Мой удар пришелся ему по вооруженной руке. Пистоль со звоном отлетел в сторону. Чижовский взревел от боли и ярости и выхватил кинжал другой рукой, пытаясь пырнуть меня в живот. Но Елисей, налетевший сбоку, сбил его с ног.
Остальных четверых мои ребята скрутили за несколько ударов сердца. Они даже не пытались толком сопротивляться, видя ярость, с которой мы ворвались.
Через минуту все было кончено. Пятеро иезуитов, стояли на коленях посреди комнаты со связанными руками. Мы вывели их во двор. Посол Гонсевский смотрел на нас с ужасом и ненавистью.
Я подошел к нему.
— Благодарю, пан посол, — сказал я, глядя ему прямо в глаза. — Князь Андрей непременно оценит вашу… сговорчивость.
Отвернувшись отдал приказ своим людям:
— Уводить. Всех.
Я вошел в кабинет, где уже собрался мой малый совет: дед Прохор, дядя Олег, князья Одоевский, Воротынский и Волынский, а также думный дьяк Власьев.
— Признание нашего бывшего казначея у меня, — сказал я, кладя на стол свернутый лист.
— Сговор с поляками, передача печати, измена. А еще воровство. Он сознался в краже пятидесяти тысяч рублей. — И я вкратце описал им нашу беседу.
— Пятьдесят тысяч! — ахнул Одоевский. — Змей!
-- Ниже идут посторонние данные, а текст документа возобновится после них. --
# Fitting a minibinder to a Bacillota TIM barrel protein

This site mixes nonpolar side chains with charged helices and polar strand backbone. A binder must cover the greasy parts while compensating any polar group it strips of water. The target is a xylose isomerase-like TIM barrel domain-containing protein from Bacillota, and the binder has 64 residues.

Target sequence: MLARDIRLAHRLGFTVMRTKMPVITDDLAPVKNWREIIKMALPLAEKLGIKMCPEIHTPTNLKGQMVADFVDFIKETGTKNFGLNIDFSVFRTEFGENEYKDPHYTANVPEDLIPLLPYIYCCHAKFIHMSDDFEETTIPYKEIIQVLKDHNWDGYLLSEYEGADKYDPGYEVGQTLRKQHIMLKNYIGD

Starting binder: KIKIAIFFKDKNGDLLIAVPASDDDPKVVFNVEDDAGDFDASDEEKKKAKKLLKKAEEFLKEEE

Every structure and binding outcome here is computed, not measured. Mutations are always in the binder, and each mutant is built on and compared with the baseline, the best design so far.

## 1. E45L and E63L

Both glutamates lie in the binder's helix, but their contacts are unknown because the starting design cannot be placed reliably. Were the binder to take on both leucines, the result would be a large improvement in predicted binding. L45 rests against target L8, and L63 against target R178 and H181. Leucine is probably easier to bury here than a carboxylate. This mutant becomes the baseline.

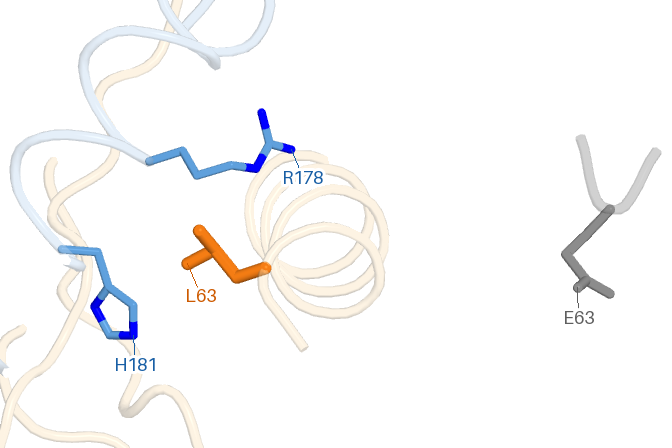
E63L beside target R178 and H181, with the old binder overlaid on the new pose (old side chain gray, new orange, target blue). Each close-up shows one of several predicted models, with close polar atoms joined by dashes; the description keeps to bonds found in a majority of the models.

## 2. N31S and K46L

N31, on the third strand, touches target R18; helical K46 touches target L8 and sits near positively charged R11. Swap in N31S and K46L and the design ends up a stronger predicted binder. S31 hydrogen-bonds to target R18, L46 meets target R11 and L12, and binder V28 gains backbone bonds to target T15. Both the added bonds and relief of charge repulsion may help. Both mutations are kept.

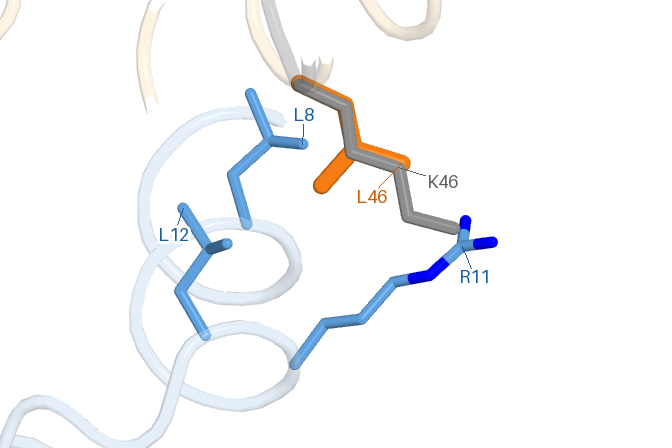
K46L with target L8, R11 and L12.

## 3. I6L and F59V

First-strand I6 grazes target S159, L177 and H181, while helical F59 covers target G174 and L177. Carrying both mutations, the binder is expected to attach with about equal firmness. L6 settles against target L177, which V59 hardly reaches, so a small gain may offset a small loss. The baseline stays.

— Это не все. — Я обвел их тяжелым взглядом. — Казна почти пуста.
В палате повисла гнетущая тишина.
— Головин сознался, где прячет награбленное, — первым подал голос дьяк Власьев. — Нужно немедля послать людей и забрать все. Это хоть какая-то малость.
— Малость! — фыркнул Воротынский, ударив кулаком по столу. — Что нам его деньги! Главные богатства у Шуйских! Они теперь изменники, род их опозорен. Все их вотчины, подворья, все злато-серебро в их сундуках — по праву отходят в казну! Надо брать и трясти, как грушу!
— И не только их, — подхватил Одоевский. — Милославских тоже пощупать надобно, да и остальных!
Я слушал их. Это был единственный выход — забрать у врагов, чтобы наполнить казну и отблагодарить верных. Путь опасный, но другого не было.
— А как быть с племянником их, с князем Михаилом Васильевичем? — осторожно спросил Волынский. — Со Скопиным-Шуйским?
— Скопин не его дядья, — сказал я твердо. — В нем стать воина. Такими людьми не разбрасываются. Его мы не тронем. Наоборот. Я сам с ним поговорю. А пока надо готовить людей. По всем подворьям Шуйских и их подельников метлой пройтись.
В этот самый момент дверь отворилась, и в кабинет, чеканя шаг, вошел дядя Поздей.
— Княже. Бояре, — коротко кивнул он. — Гнездо иезуитов на посольском подворье взято. Шестеро иезуитов, включая их главаря, схвачены. Ждут твоего слова.
Не успел я ответить, как дверь снова распахнулась, и в палату вбежал бледный стольник.
— Княже, беда!
— Говори, — кивнул я ему.
— Царица-инокиня Мария Нагая у тела покойного государя! Плачет в голос и клянет тебя! Кричит, что это ты государя погубил, чтобы трон себе забрать! Челядь сбежалась, слушает…
Я сжал кулаки.
«Одно к одному. Старая лиса решила ударить в самый сложный момент».
— Это нужно прекращать, — сказал я, поднимаясь.
Я посмотрел на деда и дядю Олега.
— Идемте. Пора поговорить с «убитой горем» матерью.